__Work to complete__
Retype, exactly as they appear below, the lines between the line holding "The pair p.Phe54Asp/p.Asp104Gln" and the line holding "Nanobody recognition of", both ends included.

Extracted records:
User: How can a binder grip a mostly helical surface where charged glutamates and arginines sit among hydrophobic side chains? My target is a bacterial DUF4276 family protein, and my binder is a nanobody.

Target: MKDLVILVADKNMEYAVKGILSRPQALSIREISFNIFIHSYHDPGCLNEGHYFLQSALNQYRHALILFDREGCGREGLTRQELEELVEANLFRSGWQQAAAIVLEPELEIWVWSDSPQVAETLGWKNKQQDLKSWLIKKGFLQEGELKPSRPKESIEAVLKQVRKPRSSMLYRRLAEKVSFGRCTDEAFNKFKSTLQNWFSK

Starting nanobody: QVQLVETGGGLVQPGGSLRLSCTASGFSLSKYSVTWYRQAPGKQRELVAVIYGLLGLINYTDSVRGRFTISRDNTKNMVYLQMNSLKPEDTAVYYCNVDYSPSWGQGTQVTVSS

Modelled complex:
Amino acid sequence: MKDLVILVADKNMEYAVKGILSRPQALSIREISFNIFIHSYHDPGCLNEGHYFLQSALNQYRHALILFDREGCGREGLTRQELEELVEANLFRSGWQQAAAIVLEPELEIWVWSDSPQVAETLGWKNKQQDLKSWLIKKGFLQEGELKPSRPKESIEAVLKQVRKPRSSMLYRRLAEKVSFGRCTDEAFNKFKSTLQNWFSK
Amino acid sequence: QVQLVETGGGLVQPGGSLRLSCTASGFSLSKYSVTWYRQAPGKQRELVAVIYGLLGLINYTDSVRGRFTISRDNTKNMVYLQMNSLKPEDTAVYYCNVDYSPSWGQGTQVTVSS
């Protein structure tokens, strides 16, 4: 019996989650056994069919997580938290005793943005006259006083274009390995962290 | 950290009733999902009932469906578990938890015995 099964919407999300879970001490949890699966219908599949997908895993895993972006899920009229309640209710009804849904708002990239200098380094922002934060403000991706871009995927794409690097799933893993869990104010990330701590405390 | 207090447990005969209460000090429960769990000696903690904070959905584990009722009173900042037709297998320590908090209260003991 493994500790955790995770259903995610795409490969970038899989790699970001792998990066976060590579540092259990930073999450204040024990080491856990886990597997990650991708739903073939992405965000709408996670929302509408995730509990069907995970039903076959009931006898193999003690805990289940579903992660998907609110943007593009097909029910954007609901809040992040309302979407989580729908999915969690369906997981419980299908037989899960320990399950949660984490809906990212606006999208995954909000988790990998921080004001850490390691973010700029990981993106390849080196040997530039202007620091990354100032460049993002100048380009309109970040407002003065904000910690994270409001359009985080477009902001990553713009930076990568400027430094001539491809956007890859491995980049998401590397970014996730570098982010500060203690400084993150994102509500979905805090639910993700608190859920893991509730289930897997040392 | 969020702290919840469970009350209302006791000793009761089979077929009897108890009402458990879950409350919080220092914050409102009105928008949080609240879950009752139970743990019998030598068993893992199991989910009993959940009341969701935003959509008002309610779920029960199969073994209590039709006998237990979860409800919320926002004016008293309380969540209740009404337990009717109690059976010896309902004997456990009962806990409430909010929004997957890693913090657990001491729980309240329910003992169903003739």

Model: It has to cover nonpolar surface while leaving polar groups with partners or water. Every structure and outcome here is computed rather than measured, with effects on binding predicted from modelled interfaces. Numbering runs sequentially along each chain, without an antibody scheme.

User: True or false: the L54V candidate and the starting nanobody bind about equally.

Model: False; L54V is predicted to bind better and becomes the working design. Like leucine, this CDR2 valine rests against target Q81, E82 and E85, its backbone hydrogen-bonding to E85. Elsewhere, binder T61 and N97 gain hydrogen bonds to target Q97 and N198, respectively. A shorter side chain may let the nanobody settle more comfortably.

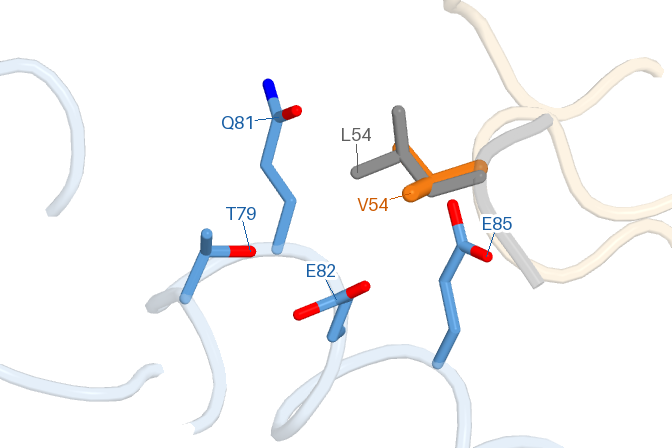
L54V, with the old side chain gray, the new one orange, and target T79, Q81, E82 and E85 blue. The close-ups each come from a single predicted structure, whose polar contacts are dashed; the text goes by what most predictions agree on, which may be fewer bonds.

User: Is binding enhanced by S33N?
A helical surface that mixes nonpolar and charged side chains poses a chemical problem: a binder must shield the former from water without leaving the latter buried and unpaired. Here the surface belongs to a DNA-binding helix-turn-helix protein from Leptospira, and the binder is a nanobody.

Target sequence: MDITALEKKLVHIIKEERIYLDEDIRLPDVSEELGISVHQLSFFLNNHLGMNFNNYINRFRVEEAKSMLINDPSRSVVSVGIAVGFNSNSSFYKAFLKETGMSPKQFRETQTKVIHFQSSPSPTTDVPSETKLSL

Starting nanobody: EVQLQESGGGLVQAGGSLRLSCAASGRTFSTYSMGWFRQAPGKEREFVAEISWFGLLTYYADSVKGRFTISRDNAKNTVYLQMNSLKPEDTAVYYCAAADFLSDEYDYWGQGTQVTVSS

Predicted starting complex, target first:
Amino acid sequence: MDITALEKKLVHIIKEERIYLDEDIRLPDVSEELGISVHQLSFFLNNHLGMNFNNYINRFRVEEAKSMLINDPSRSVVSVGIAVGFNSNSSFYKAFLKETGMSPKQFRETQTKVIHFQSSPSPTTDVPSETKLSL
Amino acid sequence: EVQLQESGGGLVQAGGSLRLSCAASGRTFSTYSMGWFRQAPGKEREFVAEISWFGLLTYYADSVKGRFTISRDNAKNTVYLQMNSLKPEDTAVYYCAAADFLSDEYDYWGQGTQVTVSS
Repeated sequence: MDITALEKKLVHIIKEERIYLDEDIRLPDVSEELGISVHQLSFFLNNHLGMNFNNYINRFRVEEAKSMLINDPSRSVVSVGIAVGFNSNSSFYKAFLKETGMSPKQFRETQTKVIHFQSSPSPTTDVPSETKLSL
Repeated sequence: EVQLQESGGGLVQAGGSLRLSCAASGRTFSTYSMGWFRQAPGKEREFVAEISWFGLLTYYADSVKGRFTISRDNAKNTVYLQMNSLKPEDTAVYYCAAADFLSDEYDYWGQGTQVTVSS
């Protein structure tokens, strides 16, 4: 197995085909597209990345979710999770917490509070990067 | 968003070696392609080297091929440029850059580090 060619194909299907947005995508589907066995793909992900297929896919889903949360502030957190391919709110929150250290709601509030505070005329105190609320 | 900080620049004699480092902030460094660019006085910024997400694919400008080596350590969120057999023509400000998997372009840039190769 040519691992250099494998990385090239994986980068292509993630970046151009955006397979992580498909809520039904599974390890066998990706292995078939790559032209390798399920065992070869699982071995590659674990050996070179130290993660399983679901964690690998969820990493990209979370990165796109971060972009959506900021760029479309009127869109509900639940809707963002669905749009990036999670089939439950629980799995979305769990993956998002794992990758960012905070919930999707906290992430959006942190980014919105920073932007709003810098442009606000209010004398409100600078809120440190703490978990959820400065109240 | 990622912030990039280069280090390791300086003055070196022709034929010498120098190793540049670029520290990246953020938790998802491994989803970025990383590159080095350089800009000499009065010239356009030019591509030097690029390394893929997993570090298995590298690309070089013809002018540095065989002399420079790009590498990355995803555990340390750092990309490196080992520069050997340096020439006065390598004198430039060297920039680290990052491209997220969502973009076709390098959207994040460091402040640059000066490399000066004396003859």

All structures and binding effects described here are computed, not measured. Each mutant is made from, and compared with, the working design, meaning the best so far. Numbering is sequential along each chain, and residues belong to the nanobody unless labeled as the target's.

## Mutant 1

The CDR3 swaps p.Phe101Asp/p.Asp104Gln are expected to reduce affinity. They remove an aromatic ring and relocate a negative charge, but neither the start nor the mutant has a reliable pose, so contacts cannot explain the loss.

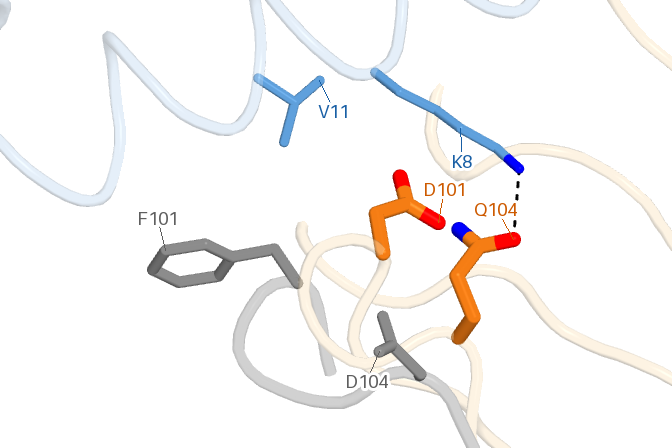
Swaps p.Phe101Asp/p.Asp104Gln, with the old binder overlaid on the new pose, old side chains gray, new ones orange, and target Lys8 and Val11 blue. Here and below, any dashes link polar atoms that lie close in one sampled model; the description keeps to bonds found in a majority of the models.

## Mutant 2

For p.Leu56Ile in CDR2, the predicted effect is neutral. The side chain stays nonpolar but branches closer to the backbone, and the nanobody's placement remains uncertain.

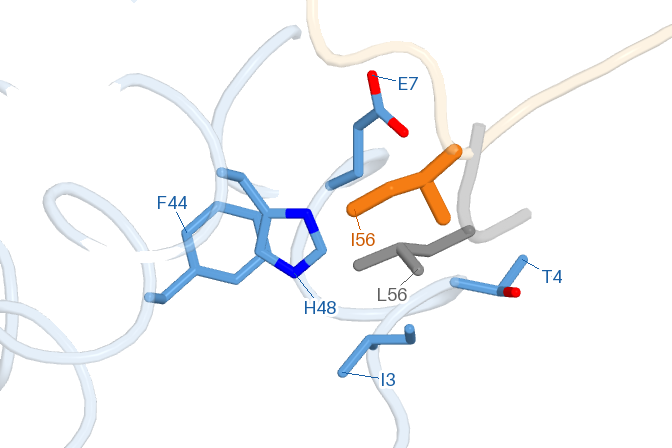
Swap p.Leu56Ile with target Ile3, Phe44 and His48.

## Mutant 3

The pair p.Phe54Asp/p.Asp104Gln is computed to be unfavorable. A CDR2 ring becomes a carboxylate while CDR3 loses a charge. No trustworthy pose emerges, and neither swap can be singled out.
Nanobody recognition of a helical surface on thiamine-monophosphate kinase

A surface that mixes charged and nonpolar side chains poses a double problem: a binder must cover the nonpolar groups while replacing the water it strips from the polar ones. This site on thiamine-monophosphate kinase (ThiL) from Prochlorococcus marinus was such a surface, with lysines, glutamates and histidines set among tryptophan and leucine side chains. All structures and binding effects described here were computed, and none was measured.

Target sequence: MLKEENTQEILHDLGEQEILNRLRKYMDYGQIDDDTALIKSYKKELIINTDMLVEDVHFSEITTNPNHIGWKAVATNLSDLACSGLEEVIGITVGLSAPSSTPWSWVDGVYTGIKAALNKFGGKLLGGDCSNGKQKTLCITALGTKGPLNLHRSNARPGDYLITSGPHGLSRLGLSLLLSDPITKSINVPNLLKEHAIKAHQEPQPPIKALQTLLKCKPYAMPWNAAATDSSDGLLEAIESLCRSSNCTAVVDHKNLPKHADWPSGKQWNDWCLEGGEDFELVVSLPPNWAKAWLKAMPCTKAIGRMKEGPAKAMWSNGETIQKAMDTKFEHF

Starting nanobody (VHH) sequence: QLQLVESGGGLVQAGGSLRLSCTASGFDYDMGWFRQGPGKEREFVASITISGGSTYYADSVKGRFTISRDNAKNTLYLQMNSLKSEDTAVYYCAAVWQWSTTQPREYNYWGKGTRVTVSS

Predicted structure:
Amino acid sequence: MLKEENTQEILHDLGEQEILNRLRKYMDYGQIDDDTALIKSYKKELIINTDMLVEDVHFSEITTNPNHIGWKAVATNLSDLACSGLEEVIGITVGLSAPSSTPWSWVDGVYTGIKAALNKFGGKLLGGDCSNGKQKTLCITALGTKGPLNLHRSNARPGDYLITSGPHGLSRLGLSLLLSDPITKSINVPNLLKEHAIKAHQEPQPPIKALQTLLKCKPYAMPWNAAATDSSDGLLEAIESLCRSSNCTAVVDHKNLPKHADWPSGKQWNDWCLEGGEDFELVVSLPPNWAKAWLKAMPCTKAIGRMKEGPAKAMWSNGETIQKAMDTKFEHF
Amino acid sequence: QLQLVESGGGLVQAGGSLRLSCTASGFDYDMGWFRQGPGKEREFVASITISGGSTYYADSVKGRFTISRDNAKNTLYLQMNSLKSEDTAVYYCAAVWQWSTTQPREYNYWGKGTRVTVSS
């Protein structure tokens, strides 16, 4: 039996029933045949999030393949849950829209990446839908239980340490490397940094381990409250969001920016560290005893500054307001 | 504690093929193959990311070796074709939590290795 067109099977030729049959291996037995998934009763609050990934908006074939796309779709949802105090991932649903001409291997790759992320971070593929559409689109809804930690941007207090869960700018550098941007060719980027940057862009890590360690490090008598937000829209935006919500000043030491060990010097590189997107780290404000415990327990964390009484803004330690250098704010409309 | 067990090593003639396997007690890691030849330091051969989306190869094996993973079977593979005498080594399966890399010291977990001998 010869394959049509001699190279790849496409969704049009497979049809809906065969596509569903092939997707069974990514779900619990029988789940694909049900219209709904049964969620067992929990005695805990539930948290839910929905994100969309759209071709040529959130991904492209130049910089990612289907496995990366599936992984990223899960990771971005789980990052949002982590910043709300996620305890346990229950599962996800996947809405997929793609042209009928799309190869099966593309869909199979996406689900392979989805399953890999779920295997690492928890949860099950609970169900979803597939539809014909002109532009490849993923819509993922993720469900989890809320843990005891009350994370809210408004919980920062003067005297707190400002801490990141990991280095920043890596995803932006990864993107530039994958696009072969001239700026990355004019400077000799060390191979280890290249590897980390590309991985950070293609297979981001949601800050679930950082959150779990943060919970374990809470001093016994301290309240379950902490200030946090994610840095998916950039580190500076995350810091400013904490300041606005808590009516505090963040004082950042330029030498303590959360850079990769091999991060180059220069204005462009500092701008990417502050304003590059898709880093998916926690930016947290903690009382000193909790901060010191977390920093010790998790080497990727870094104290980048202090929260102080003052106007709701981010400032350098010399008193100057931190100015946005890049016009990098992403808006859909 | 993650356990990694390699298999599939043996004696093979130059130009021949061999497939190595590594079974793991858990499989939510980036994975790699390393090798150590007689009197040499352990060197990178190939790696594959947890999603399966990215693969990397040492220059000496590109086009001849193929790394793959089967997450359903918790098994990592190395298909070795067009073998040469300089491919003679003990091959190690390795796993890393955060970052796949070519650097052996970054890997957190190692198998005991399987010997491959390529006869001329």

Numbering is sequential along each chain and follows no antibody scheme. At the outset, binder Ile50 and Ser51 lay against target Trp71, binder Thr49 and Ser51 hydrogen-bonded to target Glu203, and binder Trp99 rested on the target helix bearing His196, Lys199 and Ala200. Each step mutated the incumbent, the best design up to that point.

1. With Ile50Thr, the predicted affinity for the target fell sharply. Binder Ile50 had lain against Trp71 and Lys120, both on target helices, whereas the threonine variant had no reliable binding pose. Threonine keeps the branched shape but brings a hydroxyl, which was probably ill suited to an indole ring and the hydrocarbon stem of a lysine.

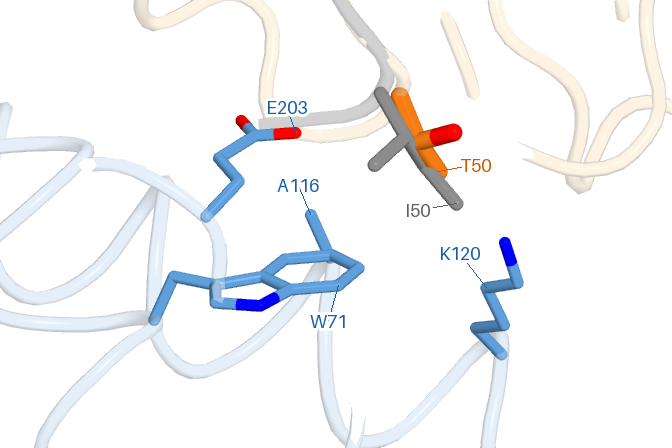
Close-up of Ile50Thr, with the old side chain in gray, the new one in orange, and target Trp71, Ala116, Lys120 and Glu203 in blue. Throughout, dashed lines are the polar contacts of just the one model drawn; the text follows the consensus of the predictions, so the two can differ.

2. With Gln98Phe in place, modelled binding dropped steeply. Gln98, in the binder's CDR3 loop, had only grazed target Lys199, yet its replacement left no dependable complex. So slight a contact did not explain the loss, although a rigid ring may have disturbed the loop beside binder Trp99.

__Solution to this exercise__
The pair p.Phe54Asp/p.Asp104Gln is computed to be unfavorable. A CDR2 ring becomes a carboxylate while CDR3 loses a charge. No trustworthy pose emerges, and neither swap can be singled out.
Nanobody recognition of a helical surface on thiamine-monophosphate kinase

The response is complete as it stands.